Qualcuno ha paragonato la tragedia della grandiosa nave Costa Concordia a quella del Titanic; certo tutti ricorderanno che al varo del famoso transatlantico, armatori e progettista e capitano, dissero che era un transatlantico che neppure Dio poteva fermare, ma si erano dimenticati che bastava un cumulo di acqua ghiacciata e la gioiosa spensieratezza della festa per far calare quel minimo di attenzione, sicchè nell’uno e nell’altro caso – ma qui Dio non c’entra – è successo l’irreparabile.

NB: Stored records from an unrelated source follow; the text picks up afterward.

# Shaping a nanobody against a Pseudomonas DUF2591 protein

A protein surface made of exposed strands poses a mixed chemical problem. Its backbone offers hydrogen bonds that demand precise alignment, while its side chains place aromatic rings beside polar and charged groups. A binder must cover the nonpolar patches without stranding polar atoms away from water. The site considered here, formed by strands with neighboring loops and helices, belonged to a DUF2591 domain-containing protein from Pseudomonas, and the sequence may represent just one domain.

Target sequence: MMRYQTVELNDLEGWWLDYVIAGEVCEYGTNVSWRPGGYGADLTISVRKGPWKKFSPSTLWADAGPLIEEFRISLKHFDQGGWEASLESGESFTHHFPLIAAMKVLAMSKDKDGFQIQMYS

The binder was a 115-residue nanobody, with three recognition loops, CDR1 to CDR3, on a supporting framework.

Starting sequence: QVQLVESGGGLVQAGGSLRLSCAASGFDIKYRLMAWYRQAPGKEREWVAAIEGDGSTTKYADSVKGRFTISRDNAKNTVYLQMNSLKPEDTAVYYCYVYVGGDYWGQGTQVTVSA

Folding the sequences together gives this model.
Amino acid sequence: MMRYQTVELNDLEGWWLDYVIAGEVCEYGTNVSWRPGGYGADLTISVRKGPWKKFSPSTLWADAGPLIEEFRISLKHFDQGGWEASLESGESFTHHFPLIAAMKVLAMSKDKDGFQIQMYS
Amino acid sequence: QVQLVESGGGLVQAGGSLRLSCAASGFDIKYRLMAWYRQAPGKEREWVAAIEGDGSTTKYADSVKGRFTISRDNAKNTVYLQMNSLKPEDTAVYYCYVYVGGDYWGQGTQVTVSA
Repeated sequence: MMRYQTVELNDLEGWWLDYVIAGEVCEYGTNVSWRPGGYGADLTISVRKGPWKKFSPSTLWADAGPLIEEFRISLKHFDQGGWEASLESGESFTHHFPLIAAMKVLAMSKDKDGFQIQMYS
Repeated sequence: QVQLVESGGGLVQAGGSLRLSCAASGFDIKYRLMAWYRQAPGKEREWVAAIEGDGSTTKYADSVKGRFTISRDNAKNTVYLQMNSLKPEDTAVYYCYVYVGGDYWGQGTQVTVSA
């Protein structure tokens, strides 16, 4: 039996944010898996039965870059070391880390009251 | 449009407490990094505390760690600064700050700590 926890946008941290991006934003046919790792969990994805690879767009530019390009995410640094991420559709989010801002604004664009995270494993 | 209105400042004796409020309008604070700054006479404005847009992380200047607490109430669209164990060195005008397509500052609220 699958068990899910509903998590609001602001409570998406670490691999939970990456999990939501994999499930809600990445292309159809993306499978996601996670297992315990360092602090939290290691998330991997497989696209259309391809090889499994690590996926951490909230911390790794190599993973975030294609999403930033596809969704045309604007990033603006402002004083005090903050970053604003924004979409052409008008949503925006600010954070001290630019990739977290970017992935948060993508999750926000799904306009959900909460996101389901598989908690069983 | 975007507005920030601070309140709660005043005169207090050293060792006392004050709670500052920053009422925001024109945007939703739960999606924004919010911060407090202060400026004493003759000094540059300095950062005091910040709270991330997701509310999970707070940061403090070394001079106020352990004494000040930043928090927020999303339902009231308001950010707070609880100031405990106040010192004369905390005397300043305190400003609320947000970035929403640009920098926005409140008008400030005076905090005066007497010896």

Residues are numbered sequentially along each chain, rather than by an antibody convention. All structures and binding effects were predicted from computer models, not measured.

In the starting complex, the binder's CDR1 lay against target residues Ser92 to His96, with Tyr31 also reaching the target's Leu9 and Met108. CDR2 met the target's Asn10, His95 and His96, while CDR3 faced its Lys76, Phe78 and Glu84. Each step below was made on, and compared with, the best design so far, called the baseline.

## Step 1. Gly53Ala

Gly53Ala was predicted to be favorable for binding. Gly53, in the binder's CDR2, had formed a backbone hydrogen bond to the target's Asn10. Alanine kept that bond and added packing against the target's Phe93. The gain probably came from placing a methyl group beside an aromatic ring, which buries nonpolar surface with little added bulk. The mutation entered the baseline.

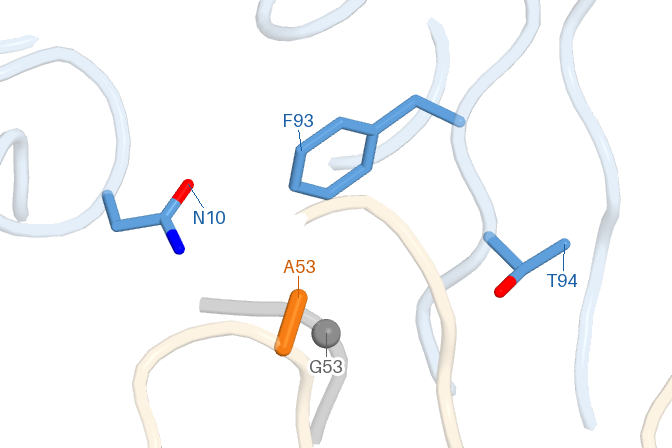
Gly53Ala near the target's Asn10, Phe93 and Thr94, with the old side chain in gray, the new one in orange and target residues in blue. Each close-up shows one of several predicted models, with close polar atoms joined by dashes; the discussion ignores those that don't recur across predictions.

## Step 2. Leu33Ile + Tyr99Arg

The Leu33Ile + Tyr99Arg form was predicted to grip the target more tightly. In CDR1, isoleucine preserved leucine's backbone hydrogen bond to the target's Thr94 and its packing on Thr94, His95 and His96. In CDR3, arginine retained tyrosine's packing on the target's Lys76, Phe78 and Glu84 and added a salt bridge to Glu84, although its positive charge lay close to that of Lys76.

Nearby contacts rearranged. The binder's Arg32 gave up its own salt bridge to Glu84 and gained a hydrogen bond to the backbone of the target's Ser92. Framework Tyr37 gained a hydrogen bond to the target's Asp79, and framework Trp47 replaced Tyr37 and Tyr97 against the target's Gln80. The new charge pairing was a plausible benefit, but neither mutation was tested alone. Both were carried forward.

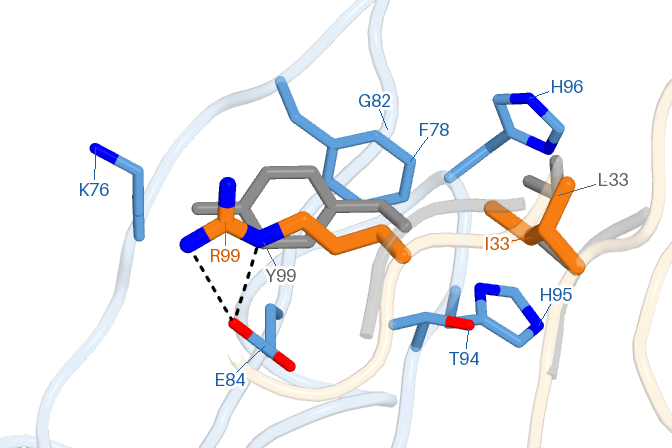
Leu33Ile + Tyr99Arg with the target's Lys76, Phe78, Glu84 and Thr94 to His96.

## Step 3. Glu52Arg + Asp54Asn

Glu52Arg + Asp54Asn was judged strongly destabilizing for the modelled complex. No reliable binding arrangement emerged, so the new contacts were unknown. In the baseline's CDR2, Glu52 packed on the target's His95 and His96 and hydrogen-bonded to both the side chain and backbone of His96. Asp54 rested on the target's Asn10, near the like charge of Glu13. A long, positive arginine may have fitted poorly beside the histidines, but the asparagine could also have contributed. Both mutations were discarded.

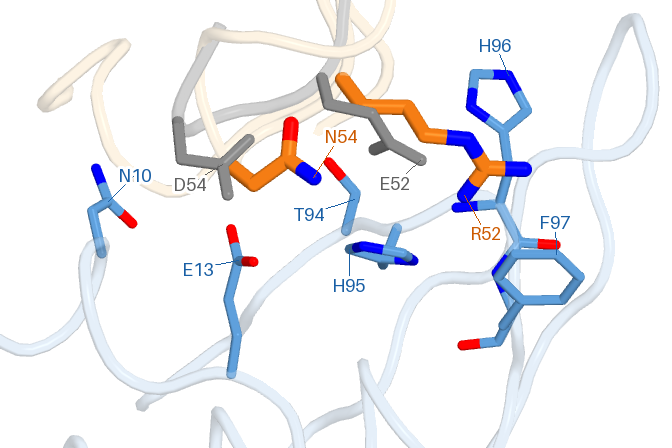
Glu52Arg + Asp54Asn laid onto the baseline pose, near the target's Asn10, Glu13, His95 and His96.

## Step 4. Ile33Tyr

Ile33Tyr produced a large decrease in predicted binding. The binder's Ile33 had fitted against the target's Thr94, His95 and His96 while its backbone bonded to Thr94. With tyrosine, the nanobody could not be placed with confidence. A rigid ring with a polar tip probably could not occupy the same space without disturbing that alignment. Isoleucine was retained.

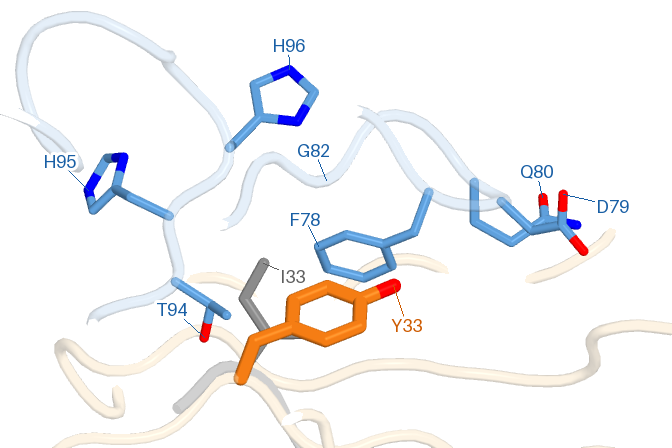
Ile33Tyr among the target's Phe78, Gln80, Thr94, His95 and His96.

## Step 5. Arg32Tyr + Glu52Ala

Mi viene da pensare a quella ragazza di poco più di tredici anni che tanti secoli fa, ringraziando Dio della propria situazione aveva profeticamente (in senso biblico) decantato una preghiera con queste parole: … Interviene con la forza del suo braccio, disperde i superbi nei pensieri del loro cuore; abbatte i potenti dai troni e innalza gli umili.
Il mostro giace ormai morto sulle sponde dell’Isola del Giglio: ma al di là delle notizie che ora dopo ora ci propinano i telegiornali, quel che rimane davvero luminoso nel buio di questa tragedia, è e sarà per sempre lo straordinario comportamento di alcuni membri dell’equipaggio, di molti dei naufraghi, ma soprattutto della generosità degli isolani.

Per come gira il mondo se Dio esistesse non avrebbe scusanti….il resto sono favole per bimbi…
In effetti… ma a non avere scusanti sono le persone come te che non usano la ragione, perchè anche gli antichi greci sapevano benissimo che la libertà dell’uomo è sacra e neppure Dio può ignorarla. Se uno vuole andare nel fosso che vada, Lui non lo può impedire, perlomeno secondo il modo di pensare dei miscredenti e degli atei.
Fortunatamente il nostro Dio è uno che ama anche chi gli sputa in faccia: non è Dio che avebbe dovuto evitare la tragedia, ma il comandante che avrebbe dovuto fare seriamente il prioprio mestiere e pensare alla propria responsabilità piuttosto che alle moldave.